Here Lately

Hello World, again...

Hello everyone, thanks for stopping by. This is the first post using Pelican, a static site generator written in Python. I've tried various others, but decided I'd give Pelican a try. I'm doing a lot more python development these days, so staying in the same language is always nice. I did not keep the 3 whole blog posts I had here before as they were about a project that is also no longer here.

I debated keeping any of the old projects on here, but in the name of clean slates I just started fresh. If you ever visited this site before and happened to use any of the web based tools I had here feel free to reach out to me if you want the code so you can continue to use it. They all were single page vanilla web apps so its easy to host yourself. All of them have better alternatives, mine were mainly for me, hosted somewhere anyone could access and I never track so Im not sure if they were used beyond myself. Check the Links for alternatives if you did. I did keep the Directory, renamed to Links, which was really the only thing of value from the old site. I added more links as well, I've been sitting on a lot of tabs...

I'm focusing this site more on writing, it's something I've wanted to do for a while now. My current focus on programming, AI, philosophy, and the intersection of these fields gives me plenty of things that it often helps just to write about or write down. I've always been curious about a lot of things related to these fields, and now is a good time to seriously start talking about them.

I've been using AI since pretty early on, I was a hard skeptic in the beginning, but slowly we came to terms. As I learned more about it, experimented with it, built some pretty cool things with it and as a technology it progressed, I realized I was no longer a skeptic, I was kinda like Tom in this video

I've been developing my own agent framework T.O.M., it's a reference to an old CS joke and total coincidence to the video. I'd wager it "knows" more than me and it can do some unexpected things. It’s Apple MLX based, using FastAPI, Qwen 3 and function calling. I use Qwen 3 4B Thinking 2507, 1.7B if I'm testing functionality and need faster inference.

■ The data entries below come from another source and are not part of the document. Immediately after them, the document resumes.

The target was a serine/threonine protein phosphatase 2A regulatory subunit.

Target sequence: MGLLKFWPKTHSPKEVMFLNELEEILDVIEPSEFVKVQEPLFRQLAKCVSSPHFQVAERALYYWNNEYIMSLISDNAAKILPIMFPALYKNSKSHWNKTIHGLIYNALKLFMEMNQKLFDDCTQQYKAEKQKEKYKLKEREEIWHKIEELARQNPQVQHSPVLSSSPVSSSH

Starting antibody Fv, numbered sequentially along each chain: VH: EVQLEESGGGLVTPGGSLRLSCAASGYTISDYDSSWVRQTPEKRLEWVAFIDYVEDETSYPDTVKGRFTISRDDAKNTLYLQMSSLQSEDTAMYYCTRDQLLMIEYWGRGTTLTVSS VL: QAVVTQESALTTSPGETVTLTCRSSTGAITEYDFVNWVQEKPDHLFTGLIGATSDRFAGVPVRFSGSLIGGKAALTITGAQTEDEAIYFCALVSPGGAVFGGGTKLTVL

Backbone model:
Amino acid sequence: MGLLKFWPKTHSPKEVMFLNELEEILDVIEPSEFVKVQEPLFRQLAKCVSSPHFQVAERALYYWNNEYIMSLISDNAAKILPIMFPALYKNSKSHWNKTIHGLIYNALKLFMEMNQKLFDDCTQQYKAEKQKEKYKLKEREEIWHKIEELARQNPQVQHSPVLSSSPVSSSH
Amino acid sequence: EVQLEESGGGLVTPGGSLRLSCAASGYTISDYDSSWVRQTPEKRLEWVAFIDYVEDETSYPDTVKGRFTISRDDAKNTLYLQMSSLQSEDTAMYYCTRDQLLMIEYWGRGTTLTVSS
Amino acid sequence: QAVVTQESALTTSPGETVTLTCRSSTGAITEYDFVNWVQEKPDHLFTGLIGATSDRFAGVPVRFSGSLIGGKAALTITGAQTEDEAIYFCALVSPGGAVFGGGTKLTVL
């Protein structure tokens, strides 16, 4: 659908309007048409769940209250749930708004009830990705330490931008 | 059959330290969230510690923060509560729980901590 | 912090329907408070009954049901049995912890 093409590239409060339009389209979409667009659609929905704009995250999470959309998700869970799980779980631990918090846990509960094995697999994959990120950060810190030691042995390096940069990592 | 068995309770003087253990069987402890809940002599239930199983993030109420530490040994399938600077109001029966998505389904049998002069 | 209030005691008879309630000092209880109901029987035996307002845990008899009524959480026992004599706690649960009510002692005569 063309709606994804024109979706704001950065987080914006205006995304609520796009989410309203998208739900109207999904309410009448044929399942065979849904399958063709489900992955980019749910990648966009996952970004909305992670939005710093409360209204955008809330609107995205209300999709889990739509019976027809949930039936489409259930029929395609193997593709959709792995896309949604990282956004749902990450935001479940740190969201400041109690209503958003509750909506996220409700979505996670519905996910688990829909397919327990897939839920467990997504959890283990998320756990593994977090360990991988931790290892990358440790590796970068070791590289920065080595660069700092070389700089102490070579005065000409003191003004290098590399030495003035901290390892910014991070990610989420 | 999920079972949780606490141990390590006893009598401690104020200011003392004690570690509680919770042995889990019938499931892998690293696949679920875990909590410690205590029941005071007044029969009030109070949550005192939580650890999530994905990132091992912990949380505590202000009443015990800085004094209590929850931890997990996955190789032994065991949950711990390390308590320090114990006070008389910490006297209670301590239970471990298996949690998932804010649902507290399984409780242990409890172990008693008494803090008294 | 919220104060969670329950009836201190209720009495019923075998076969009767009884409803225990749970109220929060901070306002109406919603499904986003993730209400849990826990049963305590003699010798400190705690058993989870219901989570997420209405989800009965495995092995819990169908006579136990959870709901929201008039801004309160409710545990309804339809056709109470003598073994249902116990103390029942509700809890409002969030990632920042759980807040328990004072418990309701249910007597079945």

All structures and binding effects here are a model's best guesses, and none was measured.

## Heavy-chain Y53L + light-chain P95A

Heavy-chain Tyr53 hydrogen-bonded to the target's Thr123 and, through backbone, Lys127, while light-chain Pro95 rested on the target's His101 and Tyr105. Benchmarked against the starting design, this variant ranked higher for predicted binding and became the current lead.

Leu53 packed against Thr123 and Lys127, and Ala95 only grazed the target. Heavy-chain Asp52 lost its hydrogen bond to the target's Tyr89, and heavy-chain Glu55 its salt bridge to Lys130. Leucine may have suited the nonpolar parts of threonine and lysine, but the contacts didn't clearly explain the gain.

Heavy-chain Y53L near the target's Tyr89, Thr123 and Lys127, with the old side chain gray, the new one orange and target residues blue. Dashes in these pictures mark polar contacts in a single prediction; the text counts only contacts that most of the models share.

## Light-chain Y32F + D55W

I have a background in engineering, I was a full stack engineer for a decade for CBS Interactive/Paramount focused on web development. The transition to building a framework that could be used to interact with a LLM was surprisingly easy. It's very similar to work I did before, APIs, managing state, parsing input/output, request/response. It's really a lot of fun and I highly recommend other developers to start experimenting with agent frameworks, LangChain, Haystack, LlamaIndex, etc. along with Claude Code and similar tools.

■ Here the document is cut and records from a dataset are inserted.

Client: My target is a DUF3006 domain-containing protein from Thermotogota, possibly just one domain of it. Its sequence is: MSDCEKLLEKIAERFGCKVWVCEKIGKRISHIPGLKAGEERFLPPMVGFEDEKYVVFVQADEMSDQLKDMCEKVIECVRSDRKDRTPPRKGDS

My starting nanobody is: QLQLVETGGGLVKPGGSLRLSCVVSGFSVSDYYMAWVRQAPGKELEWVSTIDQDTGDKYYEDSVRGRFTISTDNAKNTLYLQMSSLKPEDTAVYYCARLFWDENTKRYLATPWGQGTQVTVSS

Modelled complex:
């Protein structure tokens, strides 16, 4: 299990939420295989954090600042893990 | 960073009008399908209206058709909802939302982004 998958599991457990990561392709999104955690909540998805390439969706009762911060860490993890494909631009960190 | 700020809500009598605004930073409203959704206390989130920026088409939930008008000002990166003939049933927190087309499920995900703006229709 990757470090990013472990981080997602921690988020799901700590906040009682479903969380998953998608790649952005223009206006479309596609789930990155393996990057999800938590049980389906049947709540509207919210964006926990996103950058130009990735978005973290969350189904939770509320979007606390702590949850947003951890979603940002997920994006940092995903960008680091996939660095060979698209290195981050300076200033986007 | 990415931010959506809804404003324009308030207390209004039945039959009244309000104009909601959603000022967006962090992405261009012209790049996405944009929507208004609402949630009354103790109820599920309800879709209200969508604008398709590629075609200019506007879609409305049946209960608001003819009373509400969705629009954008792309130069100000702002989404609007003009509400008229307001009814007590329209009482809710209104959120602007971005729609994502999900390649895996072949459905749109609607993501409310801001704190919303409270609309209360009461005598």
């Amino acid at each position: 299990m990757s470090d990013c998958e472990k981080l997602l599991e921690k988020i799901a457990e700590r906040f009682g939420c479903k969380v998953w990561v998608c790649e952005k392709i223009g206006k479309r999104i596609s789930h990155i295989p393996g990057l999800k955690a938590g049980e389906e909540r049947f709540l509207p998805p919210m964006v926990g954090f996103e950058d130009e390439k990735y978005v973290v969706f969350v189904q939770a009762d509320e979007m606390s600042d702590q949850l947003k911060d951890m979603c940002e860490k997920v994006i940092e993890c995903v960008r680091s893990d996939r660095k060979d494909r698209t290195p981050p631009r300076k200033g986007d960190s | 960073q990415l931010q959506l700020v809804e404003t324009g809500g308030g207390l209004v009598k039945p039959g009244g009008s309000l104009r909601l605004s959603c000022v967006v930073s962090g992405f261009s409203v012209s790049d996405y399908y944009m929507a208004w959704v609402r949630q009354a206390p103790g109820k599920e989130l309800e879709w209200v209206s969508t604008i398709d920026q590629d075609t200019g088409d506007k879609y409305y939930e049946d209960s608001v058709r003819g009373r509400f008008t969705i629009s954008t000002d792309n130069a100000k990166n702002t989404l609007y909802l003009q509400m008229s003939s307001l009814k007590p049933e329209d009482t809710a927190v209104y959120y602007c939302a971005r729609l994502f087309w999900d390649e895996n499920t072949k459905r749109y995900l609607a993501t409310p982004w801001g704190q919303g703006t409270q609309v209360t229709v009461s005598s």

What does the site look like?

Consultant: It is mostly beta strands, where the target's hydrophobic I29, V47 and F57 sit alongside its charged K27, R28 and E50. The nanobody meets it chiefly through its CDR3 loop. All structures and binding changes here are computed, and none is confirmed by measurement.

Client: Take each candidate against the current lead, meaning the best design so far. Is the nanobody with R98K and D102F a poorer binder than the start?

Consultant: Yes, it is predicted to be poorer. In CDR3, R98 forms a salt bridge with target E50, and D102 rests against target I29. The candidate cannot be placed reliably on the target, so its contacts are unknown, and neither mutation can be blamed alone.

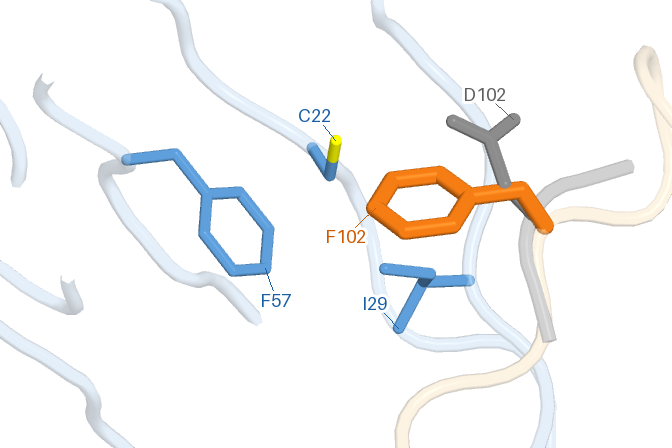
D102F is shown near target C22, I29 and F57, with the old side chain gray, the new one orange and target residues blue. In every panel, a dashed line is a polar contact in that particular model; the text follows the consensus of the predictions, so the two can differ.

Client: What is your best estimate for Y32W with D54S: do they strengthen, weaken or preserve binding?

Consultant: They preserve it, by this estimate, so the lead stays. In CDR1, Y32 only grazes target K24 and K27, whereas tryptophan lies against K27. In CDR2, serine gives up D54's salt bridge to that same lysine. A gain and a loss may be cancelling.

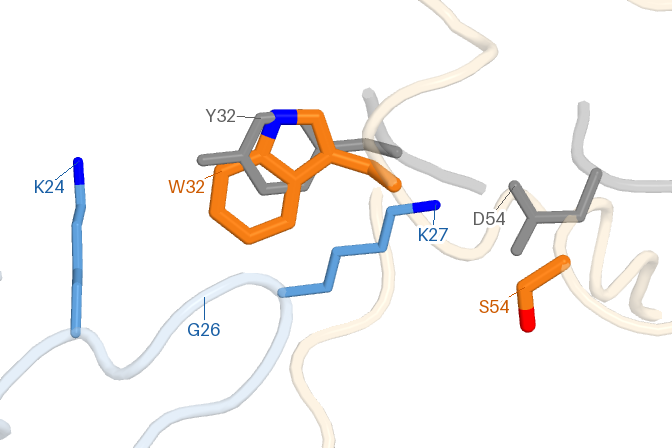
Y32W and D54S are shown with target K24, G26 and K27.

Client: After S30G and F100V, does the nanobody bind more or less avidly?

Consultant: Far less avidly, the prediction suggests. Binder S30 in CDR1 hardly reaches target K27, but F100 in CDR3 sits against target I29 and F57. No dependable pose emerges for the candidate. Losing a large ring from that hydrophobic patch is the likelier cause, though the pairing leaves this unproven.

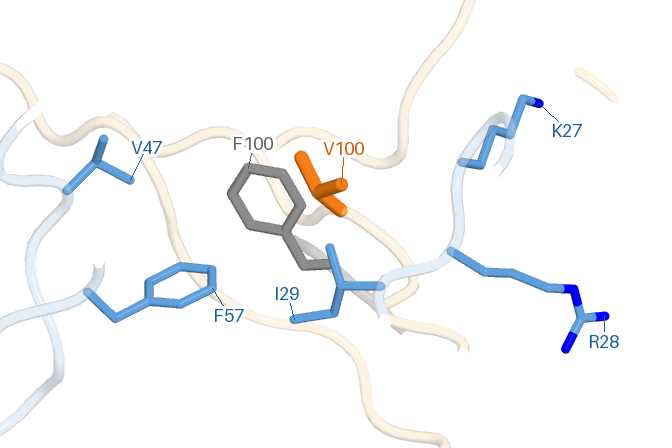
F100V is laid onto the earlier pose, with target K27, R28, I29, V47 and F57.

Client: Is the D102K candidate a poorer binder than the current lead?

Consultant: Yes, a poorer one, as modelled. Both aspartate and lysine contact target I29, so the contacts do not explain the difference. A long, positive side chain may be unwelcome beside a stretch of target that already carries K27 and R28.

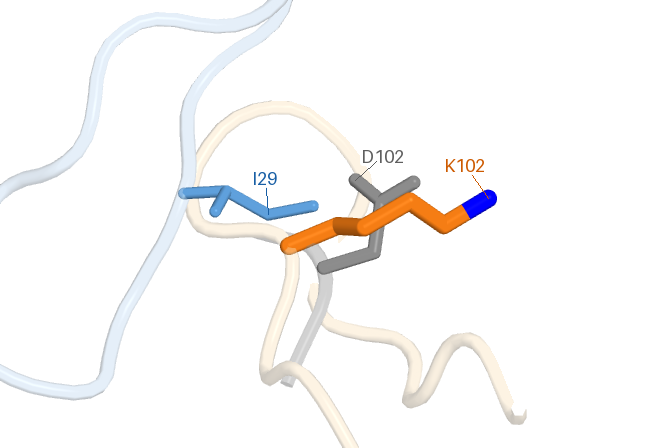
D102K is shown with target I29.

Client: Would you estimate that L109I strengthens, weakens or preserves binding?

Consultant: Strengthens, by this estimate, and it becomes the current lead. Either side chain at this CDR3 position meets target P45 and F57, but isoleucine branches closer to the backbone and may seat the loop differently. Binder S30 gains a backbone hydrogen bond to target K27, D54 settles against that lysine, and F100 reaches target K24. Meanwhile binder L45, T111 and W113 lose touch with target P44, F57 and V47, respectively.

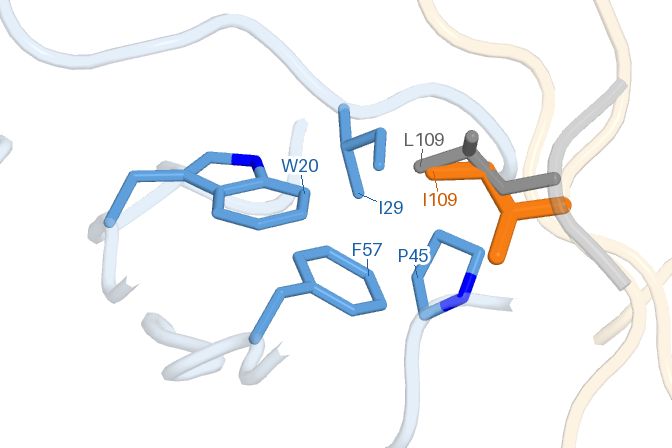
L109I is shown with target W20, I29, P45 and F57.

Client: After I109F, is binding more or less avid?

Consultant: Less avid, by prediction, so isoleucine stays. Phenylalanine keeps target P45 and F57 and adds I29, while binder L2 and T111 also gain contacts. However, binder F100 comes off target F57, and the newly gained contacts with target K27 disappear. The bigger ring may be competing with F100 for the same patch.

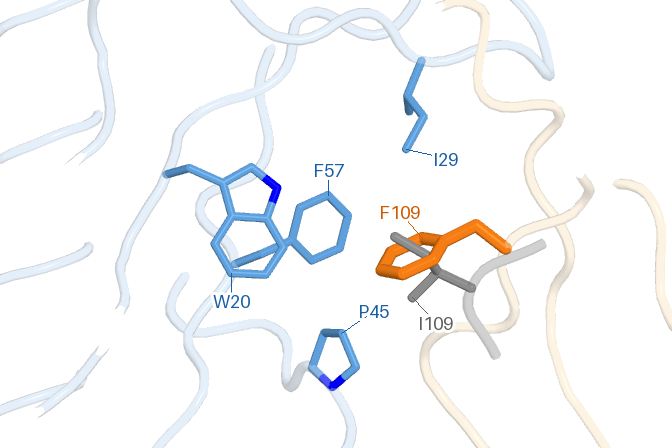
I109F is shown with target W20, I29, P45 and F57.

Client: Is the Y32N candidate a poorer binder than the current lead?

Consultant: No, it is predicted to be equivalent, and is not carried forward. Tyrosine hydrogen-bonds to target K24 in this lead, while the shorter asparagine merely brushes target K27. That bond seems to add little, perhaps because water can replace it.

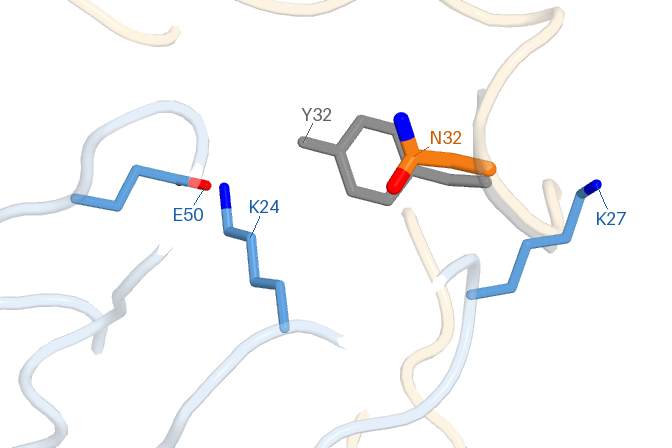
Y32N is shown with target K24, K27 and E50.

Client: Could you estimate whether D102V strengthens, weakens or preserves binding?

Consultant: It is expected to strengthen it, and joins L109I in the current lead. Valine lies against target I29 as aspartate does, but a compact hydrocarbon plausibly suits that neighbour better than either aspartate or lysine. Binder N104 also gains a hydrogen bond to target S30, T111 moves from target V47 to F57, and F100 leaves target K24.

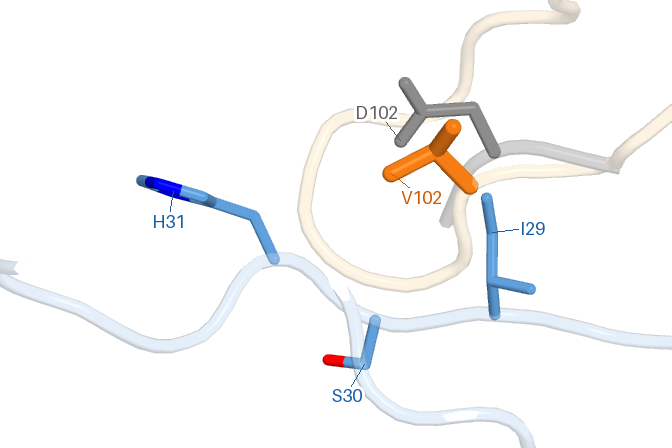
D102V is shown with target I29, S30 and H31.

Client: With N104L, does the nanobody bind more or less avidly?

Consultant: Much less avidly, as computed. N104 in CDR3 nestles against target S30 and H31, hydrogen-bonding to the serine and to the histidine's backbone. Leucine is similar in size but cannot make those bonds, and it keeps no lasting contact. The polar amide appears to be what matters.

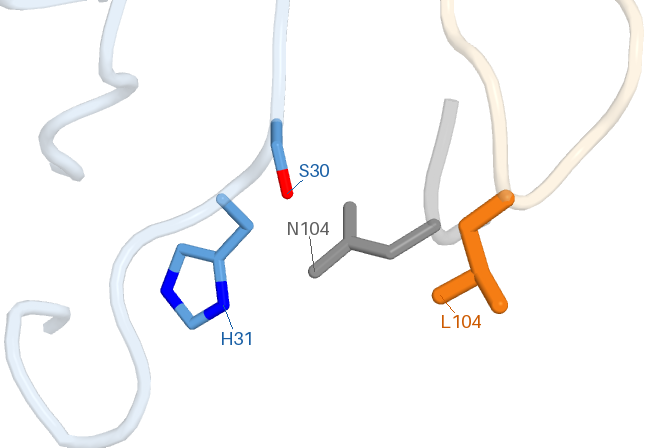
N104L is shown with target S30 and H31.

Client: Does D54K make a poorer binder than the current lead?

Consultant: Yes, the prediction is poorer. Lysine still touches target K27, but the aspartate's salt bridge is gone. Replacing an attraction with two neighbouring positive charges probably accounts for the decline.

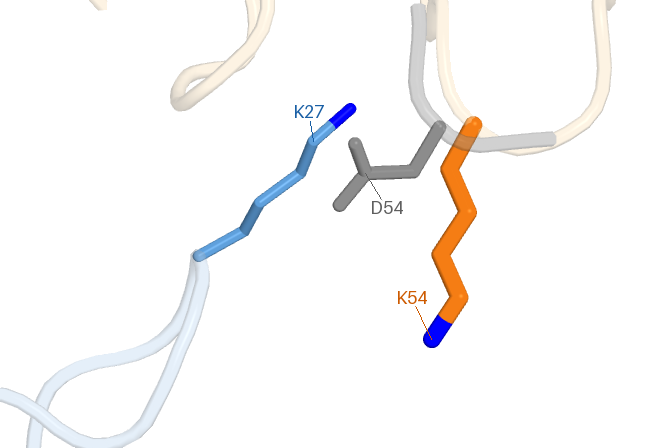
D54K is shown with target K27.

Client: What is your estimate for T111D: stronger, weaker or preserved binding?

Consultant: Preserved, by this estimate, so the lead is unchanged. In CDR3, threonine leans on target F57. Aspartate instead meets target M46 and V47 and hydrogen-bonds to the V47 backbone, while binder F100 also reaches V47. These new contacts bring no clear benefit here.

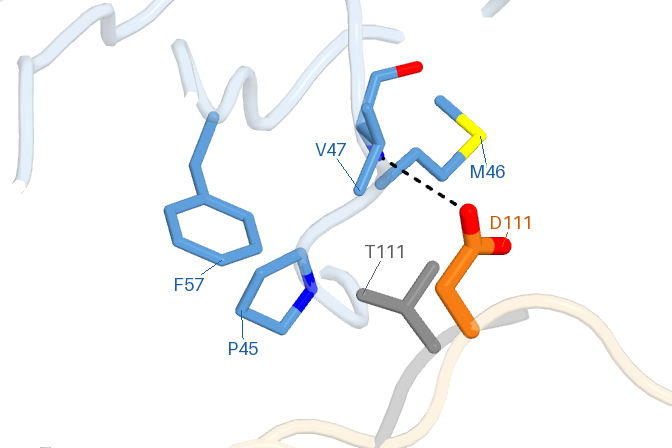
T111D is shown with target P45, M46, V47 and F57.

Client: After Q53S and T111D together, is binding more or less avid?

I am using Tom for research into topics around AI and programming in general. Currently I am working on and experimenting with various RAG methodologies and retrieval and context management. It's like a personal mini Claude Code or similar. I still use frontier models, but I am using my own for focused study because I keep everything local, except for web data fetches which I use very sparingly, and it's a great learning experience.

Giving a LLM a "fetch web page" tool that requires just a URL has been pretty interesting. The tool call for the LLM just requires a url, when the LLM makes the call the API catches the tool call for execution and then its just a function that uses Beautiful Soup to cut out bits the LLM doesn't need from the fetched html and reshape the context with the info for the LLM. It works fine for 'Hey Tom fetch this url...' but it gets interesting when Tom is working on a deeper problem. I have seen Tom work on something, think he needs more information to achieve the goal, and fetch web pages for information on the problem. The urls are pulled from inference, training data I'm sure contains tons of urls, as Tom knows arxiv and quickly figured out a way to search it and github for queries with no further prompting from me, it knows it has a tool that can fetch web pages, and it needs info to solve a problem.

I've been really bad about keeping logs, as some of what they can do given tools is interesting to watch, and like the searching for data on the web or other things it might be interesting to others. I'll start piping output to logs so I can share relevant bits.

The orchestration layer, keeping a LLM going smoothly behind the scenes is interesting. It really helped me personally understand more about what the big players, OpenAI, Anthrophic, and others are doing after developing one from the ground (LLM) up. The recent router addition to ChatGPT 5, routing to different models based on task, is something I understood once people started discussing it because I had read papers like MemGPT and others. In my own framework I quickly realized that, a) model size affects time to output, which led me to debate routing "trivial" conversation to quick, non-thinking model and non-trivial go to a thinking model. But who/what decides "trivial"? On Bluesky someone mentioned that pro users could switch models via dropdown, so they (OpenAI) may in essence have had data on users switching models and an estimated guess why. I know I have gotten the "do you prefer this or that response" which could be testing models capacity as well. It's a very interesting problem.

That about wraps this up I guess. I'll try to write more now, especially now that I took the time this morning to go ahead and redo this site. As always expect changes here.